NeuroOne Medical Technologies board member Edward Andrle reported receiving new equity awards. He was granted an option to purchase 26,036 shares of common stock at an exercise price of $0.795 per share, expiring on April 2, 2036, vesting in 12 equal monthly installments over one year.
He also received 41,929 restricted stock units that vest in 12 equal monthly installments over the same one-year period, with vesting at each month-end. Following the stock grant, Andrle directly holds 133,932 shares of common stock.
NeuroOne Medical Technologies Corporation held its annual stockholder meeting and approved several key proposals, including a potential reverse stock split and changes to its equity incentive plan. Stockholders authorized the Board to implement a reverse stock split in a range from 1-for-2 to 1-for-15 of the outstanding common stock.
Two Class III directors, Jeffrey Mathiesen and Edward Andrle, were elected to three-year terms ending at the 2029 annual meeting. Stockholders also ratified Baker Tilly US, LLP as independent registered public accounting firm for the fiscal year ending September 30, 2026, and approved an amendment to the 2025 Equity Incentive Plan. A total of 30,272,834 shares, representing approximately 59.72% of shares outstanding as of the record date, were present in person or by proxy.
NeuroOne Medical Technologies officer Mark Christianson reported recent transactions in the company’s Common Stock. On March 30, he completed an open-market sale of 15,363 shares at $0.74 per share. On March 31, an additional 253 shares were disposed of as a tax-withholding transaction, covering tax obligations rather than representing a market trade.
Following these transactions, Christianson holds 198,667 shares of NeuroOne Common Stock directly, according to the filing. The activity reflects a net reduction in his position, primarily driven by the open-market sale, with the smaller tax-withholding disposition tied to equity-related compensation.

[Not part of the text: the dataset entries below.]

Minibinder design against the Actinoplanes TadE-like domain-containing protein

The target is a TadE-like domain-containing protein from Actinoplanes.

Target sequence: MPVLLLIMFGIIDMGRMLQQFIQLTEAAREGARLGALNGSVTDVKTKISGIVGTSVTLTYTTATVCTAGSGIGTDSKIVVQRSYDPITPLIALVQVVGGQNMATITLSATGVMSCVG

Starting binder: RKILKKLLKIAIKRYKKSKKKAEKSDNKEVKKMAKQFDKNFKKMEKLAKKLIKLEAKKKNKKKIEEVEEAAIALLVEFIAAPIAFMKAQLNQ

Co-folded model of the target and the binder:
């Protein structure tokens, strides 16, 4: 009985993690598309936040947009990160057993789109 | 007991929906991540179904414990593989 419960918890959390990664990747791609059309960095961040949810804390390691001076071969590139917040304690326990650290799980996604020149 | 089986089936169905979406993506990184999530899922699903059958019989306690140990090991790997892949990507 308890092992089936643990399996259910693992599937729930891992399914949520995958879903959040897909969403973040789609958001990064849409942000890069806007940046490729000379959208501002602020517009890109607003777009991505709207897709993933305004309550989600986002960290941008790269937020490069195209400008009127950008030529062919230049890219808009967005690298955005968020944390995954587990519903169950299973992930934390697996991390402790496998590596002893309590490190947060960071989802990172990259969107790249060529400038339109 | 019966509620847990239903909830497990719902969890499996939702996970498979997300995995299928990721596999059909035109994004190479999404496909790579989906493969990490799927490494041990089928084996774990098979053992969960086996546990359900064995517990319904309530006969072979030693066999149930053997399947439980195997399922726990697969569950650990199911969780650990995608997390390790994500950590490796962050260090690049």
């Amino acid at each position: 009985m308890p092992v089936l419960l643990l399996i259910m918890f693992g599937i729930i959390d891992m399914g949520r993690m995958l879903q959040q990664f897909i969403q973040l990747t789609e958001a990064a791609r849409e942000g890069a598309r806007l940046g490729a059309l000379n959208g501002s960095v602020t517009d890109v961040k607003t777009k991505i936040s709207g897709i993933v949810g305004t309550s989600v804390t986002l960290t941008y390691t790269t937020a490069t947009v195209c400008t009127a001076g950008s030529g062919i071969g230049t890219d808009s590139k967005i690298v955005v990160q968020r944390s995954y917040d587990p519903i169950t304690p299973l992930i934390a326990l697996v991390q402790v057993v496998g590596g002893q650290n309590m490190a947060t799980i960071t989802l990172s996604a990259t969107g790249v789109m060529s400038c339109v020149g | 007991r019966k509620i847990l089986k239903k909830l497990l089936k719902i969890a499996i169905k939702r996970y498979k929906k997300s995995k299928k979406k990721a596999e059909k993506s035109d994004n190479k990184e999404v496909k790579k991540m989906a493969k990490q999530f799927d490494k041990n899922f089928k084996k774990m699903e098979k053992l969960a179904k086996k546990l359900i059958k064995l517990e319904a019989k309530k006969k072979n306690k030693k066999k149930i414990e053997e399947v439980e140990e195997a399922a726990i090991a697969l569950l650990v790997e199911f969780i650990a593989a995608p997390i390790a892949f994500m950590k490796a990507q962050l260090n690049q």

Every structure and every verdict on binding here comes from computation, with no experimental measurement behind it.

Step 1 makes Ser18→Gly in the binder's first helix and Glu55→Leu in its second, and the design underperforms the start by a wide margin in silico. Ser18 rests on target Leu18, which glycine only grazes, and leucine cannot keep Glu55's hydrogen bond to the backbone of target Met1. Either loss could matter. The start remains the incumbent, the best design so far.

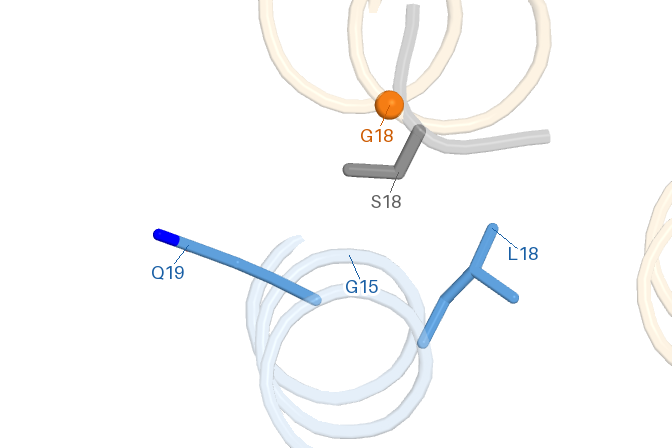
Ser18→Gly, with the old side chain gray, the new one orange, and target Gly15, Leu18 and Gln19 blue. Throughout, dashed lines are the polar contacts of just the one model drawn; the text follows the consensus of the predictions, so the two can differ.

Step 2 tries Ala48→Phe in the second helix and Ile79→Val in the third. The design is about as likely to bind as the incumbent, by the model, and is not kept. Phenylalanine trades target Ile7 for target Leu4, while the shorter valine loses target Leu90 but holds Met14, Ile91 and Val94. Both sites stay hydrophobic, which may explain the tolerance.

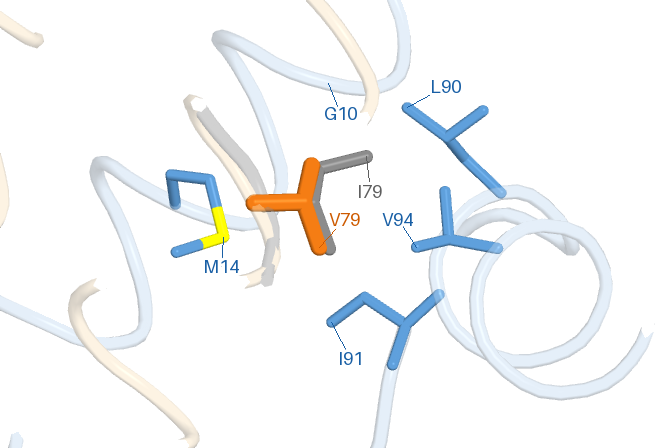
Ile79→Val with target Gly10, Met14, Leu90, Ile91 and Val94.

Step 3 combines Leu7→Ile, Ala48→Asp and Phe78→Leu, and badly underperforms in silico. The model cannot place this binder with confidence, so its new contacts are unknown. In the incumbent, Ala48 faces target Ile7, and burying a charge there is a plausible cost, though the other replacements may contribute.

NEUROONE MEDICAL TECHNOLOGIES Corp Chief Technology Officer Steve Mertens reported a small share disposition related to taxes, not an open-market trade. On this Form 4, 906 shares of common stock were withheld at $0.777 per share to satisfy a tax obligation. Following this tax-withholding disposition, Mertens directly holds 152,141 shares of common stock.
NEUROONE MEDICAL TECHNOLOGIES Corp director and CEO David A. Rosa reported a tax-related share disposition. On the reported date, 2,458 shares of Common Stock were delivered at $0.777 per share as a tax-withholding disposition to cover exercise price or tax liabilities. After this non-market transaction, he directly owned 1,080,132 shares of Common Stock.
NEUROONE MEDICAL TECHNOLOGIES Corp executive Mark Christianson, Business Development Director, reported small open-market sales of company common stock. He sold 817 shares on March 12, 2026 and 100 shares on March 13, 2026, both at $0.80 per share. After these transactions, he directly holds 214,283 shares of NeuroOne common stock.